А за убийство капитана в полной мере заплатил хозяин трактира, чьё шампанское, якобы, выпили трое подельников. Ведь решительно весь околоток знал, где брал капитан вино для утреннего застолья. Прямо из трактира и вывели беднягу под белы руки, запровадили на каторгу, до самой кончины.

Получалось, что обиженный губителем тайный граф сам постепенно стал губителем, и число его жертв росло. Но получалось также, что не виноват он, так уж сложилось. Бог судья!

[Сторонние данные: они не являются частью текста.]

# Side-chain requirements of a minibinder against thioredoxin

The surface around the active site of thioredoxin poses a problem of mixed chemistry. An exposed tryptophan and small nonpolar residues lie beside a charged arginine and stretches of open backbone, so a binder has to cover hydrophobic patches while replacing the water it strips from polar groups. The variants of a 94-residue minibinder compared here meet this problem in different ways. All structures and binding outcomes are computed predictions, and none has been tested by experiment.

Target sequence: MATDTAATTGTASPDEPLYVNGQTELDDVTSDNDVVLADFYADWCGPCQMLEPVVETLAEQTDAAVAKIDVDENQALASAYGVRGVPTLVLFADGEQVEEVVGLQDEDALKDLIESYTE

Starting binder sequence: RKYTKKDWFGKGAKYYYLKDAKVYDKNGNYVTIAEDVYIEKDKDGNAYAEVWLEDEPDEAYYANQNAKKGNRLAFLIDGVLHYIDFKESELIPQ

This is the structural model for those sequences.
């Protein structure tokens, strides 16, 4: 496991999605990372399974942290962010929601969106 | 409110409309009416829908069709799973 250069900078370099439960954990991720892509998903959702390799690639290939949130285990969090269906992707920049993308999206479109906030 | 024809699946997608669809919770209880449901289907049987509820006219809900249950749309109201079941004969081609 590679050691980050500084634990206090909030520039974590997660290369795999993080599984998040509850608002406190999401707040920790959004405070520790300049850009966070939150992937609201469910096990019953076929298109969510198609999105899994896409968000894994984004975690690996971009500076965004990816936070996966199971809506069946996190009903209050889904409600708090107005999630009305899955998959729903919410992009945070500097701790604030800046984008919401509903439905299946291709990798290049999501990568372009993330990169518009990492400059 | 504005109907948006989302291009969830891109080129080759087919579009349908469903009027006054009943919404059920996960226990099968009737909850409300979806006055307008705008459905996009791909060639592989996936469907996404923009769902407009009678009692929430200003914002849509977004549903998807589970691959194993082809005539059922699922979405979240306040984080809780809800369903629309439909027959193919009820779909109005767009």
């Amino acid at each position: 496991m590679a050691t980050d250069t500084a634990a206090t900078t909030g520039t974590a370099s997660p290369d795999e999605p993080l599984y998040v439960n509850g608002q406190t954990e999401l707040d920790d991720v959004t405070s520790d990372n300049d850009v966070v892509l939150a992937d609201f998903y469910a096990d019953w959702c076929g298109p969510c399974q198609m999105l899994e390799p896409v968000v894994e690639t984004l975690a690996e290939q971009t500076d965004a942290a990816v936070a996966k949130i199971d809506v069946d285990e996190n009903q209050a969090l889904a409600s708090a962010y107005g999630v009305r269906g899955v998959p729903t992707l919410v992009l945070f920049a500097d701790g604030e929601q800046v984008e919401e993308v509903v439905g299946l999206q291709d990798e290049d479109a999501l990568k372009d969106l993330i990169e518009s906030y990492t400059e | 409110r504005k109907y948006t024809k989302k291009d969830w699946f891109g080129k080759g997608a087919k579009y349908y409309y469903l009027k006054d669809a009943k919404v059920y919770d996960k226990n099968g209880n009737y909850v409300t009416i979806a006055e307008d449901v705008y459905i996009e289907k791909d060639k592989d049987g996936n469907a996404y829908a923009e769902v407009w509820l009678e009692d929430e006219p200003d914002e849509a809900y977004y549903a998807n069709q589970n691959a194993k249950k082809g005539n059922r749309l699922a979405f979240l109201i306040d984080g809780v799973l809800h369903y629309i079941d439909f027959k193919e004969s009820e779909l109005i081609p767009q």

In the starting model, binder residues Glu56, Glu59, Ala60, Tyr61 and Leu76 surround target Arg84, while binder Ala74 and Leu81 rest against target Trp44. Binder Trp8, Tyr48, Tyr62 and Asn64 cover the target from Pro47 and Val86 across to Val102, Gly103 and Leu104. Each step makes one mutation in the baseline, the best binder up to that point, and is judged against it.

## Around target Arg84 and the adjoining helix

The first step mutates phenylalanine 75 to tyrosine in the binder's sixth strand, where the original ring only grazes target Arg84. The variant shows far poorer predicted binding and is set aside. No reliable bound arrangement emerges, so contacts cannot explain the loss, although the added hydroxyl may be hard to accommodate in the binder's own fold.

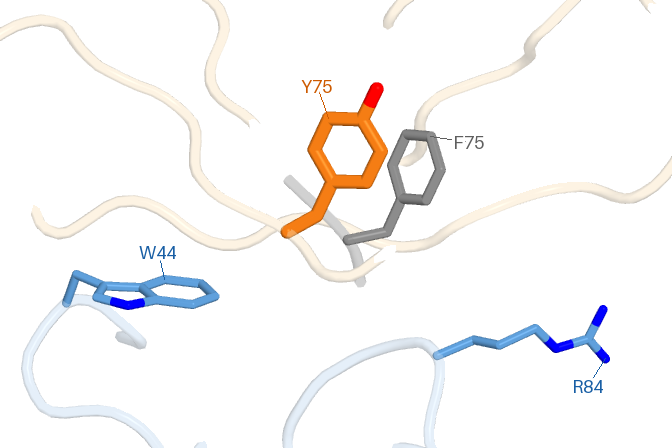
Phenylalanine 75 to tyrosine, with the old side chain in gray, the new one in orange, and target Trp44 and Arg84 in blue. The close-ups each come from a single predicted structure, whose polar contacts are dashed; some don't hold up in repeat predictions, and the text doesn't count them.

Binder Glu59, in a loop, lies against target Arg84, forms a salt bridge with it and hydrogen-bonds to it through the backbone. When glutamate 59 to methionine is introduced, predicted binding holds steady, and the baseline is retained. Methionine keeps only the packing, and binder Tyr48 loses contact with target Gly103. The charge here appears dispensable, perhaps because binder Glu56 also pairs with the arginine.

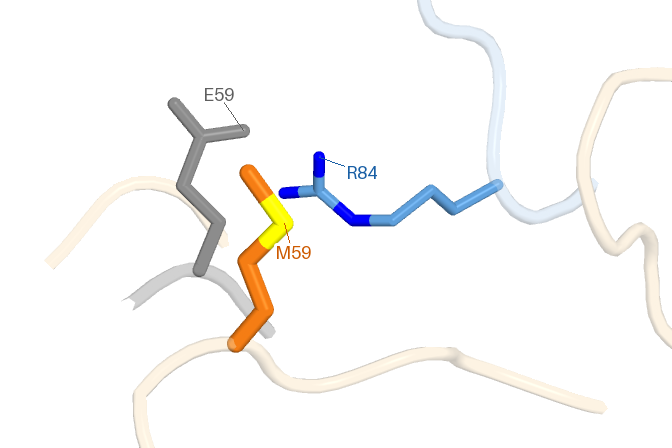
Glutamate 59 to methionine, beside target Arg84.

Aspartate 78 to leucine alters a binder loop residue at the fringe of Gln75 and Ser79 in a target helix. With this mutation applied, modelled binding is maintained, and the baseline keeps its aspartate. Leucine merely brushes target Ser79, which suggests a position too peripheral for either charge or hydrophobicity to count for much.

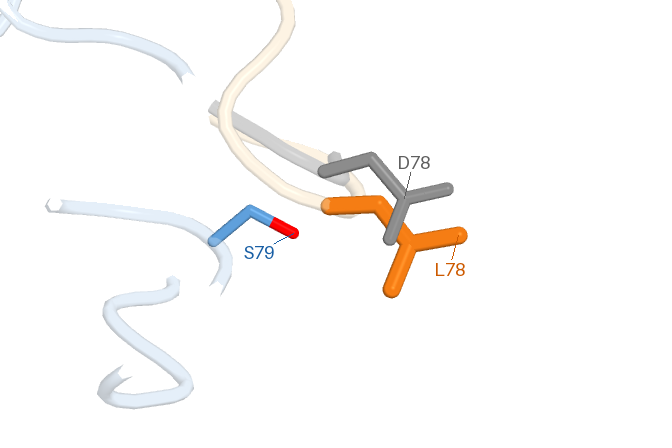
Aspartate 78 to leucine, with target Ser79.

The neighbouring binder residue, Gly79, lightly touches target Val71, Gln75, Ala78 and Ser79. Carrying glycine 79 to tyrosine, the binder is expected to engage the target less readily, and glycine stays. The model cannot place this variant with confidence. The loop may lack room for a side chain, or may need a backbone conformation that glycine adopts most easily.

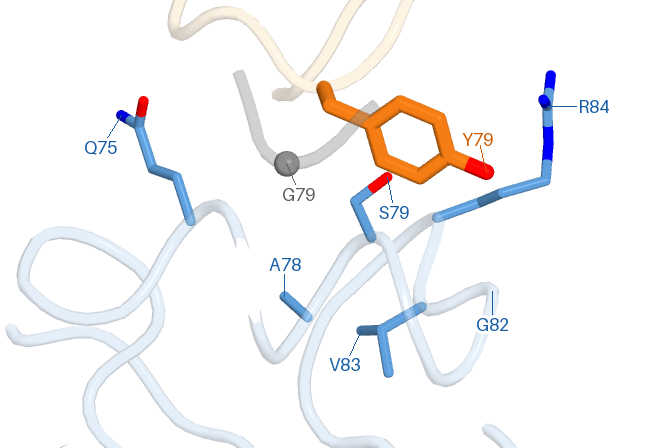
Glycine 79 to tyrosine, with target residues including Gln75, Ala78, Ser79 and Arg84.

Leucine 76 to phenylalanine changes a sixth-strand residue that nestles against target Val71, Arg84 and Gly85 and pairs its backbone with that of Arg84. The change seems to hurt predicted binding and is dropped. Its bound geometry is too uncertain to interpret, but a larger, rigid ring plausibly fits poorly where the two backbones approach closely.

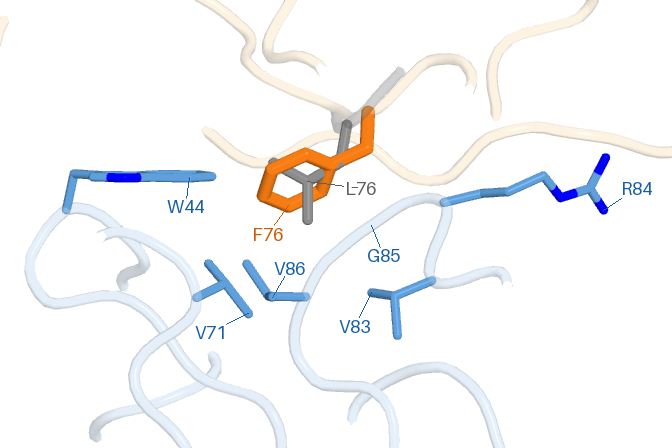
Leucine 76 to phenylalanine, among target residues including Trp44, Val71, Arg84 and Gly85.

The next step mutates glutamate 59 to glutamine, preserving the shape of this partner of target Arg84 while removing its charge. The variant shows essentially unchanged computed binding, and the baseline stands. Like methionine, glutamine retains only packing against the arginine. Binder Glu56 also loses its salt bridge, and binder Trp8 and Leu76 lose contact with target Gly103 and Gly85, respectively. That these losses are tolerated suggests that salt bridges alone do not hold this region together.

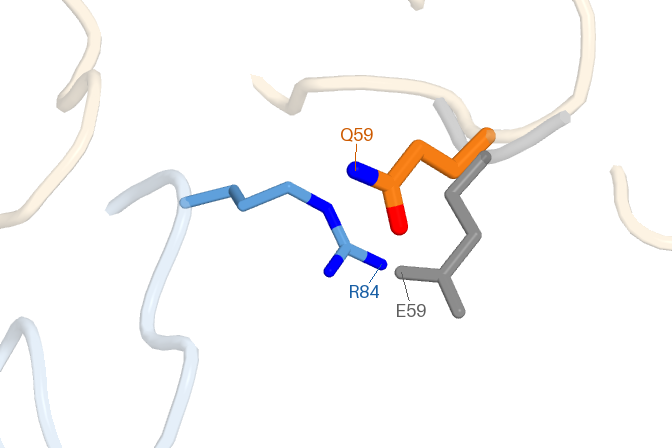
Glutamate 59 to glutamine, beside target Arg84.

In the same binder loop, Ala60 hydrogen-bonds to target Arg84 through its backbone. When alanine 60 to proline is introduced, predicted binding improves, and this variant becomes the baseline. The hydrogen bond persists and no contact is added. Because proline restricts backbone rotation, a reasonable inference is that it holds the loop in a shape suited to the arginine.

Каменное сердце отбивало несусветный ритм. В таком ритме постоянно жить невозможно. Да и документы, выправленные однажды, давали графу не только окончательное закрепление за ним титула, но и возможность плодить других графов. И графинь. Он решил, не будучи жадиной по жизни, поделиться титулом. С красавицей, которая впоследствии должна была делиться с ним подземными богатствами. Сама пока ещё того не ведая.

Словом, бывшему Болотникову, ныне графу Скобелеву требовалась передышка. С месячишко.

Предвкушая отдых, Пётр Сергеевич несколько раз пересчитал свою наличность. Должно было хватить на некоторое время. Уж тут с гостиницами шиковать не приходилось вовсе. Пришлось выбрать небольшой доходный дом, находившийся всего-то в полудне езды на бричке — в Петергофе. В таких убогоньких ночлежках и мебелишка, как правило, убогая. С нею можно творить что угодно, спать на ней с кем угодно. Отдыхать так отдыхать!

Сильно расслабился и размечтался граф на вынужденном досуге. И не хотел бы отдохнуть, так всё равно пришлось бы: у его названной сестры Анны пока не было никаких документов, подтверждающих их родство.

А посему желательно было срочно заняться этим делом. Заодно и развеяться, стряхнуть с себя усталость. И все обиды. От души поваляться на кушетках и кроватях. Посидеть на мягких стульях… Желательно на чьих-то, за неимением своих.

Глава 33 Комната с зеркальным шкафом

Громоздиться на мягкое сиденье стула, пусть даже новыми туфлями, пусть даже с перламутровыми пряжками, моветон. Но иногда такое действие не предосудительно.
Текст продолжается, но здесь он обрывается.